WORK TASK:
Take nothing but the lines from the one with "Designer: It falls steeply." through the one with "Interviewer: Would predicted" in the entries below, both ends kept, and return them exactly with pictures left out.

*** Opening SUPPLIED DATA ***

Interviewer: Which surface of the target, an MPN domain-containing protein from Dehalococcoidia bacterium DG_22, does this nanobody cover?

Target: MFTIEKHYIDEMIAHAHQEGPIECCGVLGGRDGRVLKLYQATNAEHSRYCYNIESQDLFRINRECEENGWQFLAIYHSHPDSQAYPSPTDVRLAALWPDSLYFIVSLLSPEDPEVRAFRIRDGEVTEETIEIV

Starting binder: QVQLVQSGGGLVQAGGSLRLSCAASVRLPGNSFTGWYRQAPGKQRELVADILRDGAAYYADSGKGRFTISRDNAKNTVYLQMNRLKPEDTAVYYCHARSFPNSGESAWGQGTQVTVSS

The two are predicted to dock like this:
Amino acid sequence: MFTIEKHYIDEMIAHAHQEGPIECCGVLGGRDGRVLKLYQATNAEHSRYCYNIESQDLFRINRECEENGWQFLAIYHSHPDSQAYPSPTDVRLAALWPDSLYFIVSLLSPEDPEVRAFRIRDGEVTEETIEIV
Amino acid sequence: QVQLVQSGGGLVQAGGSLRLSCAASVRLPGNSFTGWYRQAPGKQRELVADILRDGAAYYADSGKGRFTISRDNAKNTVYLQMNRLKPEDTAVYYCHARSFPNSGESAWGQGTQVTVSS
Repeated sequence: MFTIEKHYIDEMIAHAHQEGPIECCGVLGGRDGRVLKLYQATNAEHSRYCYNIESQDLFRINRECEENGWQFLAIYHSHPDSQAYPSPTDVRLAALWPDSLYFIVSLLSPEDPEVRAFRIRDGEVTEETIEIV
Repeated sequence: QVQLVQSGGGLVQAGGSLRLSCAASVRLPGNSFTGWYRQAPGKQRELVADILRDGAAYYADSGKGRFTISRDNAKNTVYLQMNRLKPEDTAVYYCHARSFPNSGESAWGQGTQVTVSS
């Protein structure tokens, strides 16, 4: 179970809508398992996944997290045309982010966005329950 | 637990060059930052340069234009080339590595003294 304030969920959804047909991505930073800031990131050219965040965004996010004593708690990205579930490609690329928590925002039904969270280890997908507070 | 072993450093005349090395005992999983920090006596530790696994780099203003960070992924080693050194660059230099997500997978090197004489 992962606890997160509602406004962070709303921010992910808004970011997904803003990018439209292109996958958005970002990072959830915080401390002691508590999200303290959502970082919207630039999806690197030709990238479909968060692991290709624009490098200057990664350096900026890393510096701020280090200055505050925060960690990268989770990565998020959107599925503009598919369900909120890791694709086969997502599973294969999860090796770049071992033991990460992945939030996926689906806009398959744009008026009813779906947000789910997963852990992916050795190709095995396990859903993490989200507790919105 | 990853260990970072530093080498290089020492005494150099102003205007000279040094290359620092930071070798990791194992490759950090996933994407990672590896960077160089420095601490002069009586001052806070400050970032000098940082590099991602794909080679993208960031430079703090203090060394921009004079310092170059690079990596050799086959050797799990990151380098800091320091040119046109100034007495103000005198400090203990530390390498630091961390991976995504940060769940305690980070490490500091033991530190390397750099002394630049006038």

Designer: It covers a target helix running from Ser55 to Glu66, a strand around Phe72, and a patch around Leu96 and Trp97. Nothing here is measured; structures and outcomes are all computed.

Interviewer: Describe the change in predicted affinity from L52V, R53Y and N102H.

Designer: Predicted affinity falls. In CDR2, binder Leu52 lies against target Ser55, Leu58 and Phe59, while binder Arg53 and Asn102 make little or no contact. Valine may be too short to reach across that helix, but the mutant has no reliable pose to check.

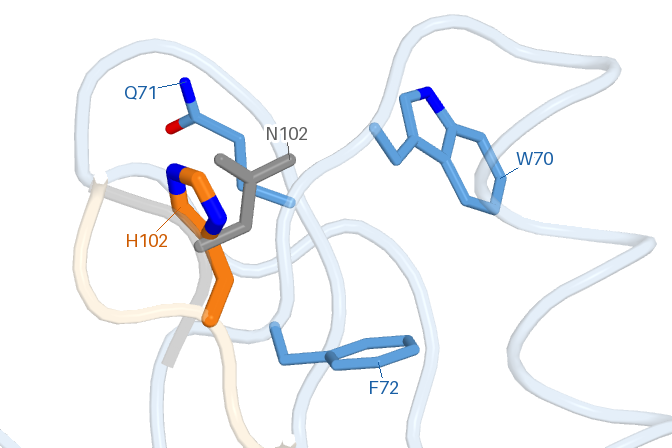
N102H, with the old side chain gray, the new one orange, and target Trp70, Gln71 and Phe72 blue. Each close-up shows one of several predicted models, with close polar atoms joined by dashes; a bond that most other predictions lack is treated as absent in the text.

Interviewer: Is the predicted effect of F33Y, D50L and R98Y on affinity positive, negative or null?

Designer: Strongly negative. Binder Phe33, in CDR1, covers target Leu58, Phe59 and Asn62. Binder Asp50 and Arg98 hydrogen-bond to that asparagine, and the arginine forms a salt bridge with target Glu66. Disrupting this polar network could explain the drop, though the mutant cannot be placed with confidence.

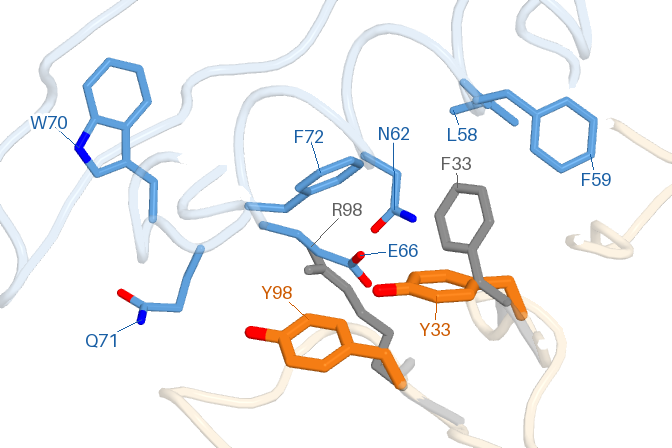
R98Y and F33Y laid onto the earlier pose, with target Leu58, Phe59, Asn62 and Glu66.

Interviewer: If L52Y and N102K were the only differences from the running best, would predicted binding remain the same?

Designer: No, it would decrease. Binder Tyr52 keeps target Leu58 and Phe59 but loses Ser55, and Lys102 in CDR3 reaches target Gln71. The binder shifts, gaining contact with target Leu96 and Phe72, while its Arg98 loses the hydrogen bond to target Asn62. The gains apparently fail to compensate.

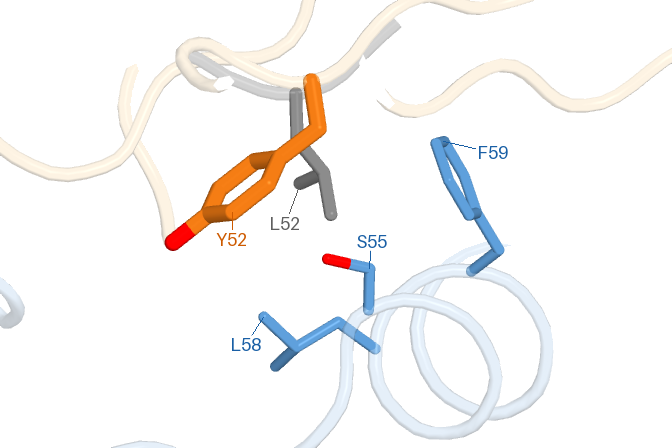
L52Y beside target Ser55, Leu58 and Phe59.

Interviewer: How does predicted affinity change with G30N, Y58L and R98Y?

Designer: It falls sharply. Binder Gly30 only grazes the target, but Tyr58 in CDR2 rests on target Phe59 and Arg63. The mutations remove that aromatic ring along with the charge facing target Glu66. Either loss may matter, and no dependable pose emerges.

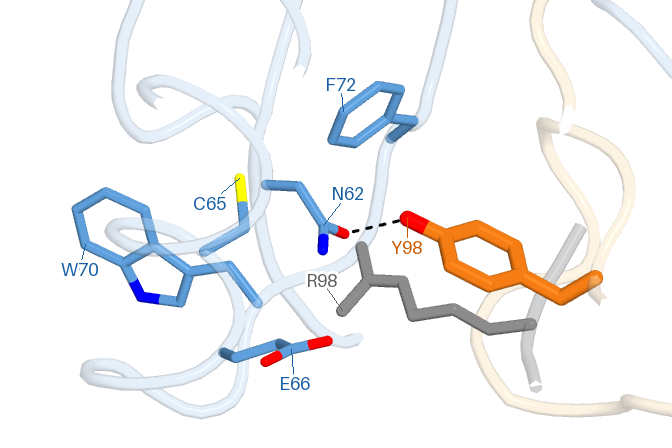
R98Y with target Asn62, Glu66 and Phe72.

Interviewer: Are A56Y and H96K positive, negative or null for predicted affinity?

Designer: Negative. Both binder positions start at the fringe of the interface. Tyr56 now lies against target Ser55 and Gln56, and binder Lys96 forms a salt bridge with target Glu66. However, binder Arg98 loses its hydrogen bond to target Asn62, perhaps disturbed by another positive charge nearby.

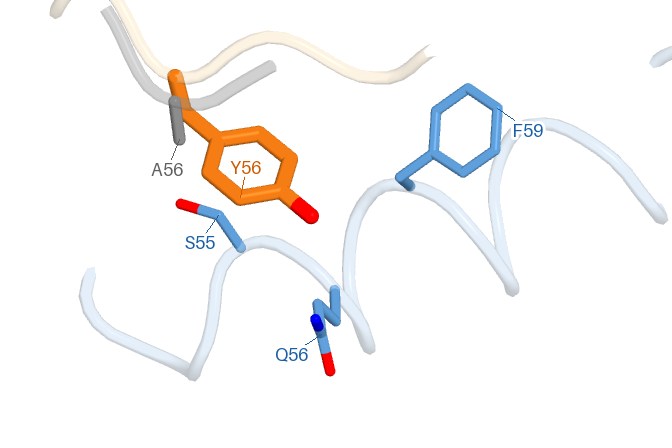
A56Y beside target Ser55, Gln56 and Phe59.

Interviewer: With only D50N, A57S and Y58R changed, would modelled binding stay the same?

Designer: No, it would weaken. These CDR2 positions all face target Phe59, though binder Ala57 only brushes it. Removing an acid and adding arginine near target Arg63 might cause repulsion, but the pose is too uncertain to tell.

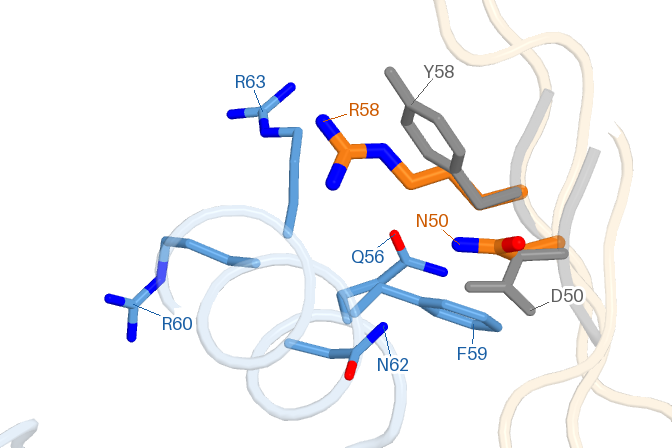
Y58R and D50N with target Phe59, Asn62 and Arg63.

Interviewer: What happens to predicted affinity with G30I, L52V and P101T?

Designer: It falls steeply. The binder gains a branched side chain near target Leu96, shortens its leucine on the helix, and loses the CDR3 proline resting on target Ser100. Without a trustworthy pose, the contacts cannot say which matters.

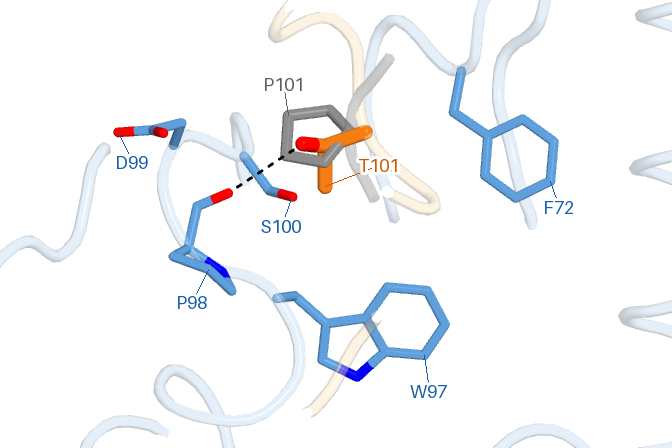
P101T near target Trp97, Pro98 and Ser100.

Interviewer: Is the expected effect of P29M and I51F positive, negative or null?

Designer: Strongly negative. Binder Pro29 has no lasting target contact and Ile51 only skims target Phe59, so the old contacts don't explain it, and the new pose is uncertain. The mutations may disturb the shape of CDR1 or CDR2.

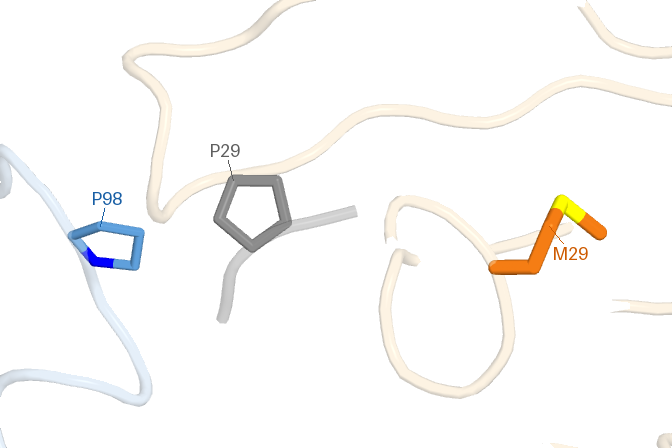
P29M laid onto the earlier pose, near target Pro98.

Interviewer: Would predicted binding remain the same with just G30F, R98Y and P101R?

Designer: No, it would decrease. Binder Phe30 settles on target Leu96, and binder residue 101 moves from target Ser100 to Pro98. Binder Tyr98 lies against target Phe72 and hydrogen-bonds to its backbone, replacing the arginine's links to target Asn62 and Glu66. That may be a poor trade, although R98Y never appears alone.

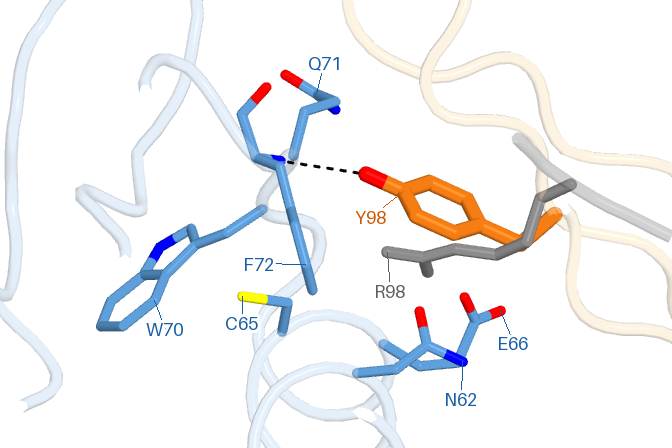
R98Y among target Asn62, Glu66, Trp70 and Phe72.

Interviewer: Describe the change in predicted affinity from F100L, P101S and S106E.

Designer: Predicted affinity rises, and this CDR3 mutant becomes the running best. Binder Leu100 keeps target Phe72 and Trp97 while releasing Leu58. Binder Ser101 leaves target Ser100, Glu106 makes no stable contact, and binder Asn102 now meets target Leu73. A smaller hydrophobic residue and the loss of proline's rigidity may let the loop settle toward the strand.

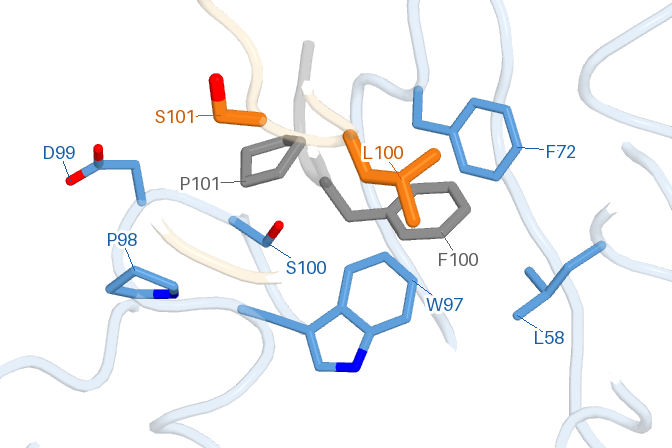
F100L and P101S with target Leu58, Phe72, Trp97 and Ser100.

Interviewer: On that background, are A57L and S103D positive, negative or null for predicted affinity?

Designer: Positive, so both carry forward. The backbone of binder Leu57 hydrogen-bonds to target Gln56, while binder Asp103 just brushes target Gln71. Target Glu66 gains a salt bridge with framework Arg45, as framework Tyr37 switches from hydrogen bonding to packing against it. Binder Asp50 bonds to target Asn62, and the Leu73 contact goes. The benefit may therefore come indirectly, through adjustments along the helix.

*** Closing SUPPLIED DATA ***

ANSWER TO THIS PROBLEM:
Designer: It falls steeply. The binder gains a branched side chain near target Leu96, shortens its leucine on the helix, and loses the CDR3 proline resting on target Ser100. Without a trustworthy pose, the contacts cannot say which matters.

P101T near target Trp97, Pro98 and Ser100.

Interviewer: Is the expected effect of P29M and I51F positive, negative or null?

Designer: Strongly negative. Binder Pro29 has no lasting target contact and Ile51 only skims target Phe59, so the old contacts don't explain it, and the new pose is uncertain. The mutations may disturb the shape of CDR1 or CDR2.

P29M laid onto the earlier pose, near target Pro98.

Interviewer: Would predicted binding remain the same with just G30F, R98Y and P101R?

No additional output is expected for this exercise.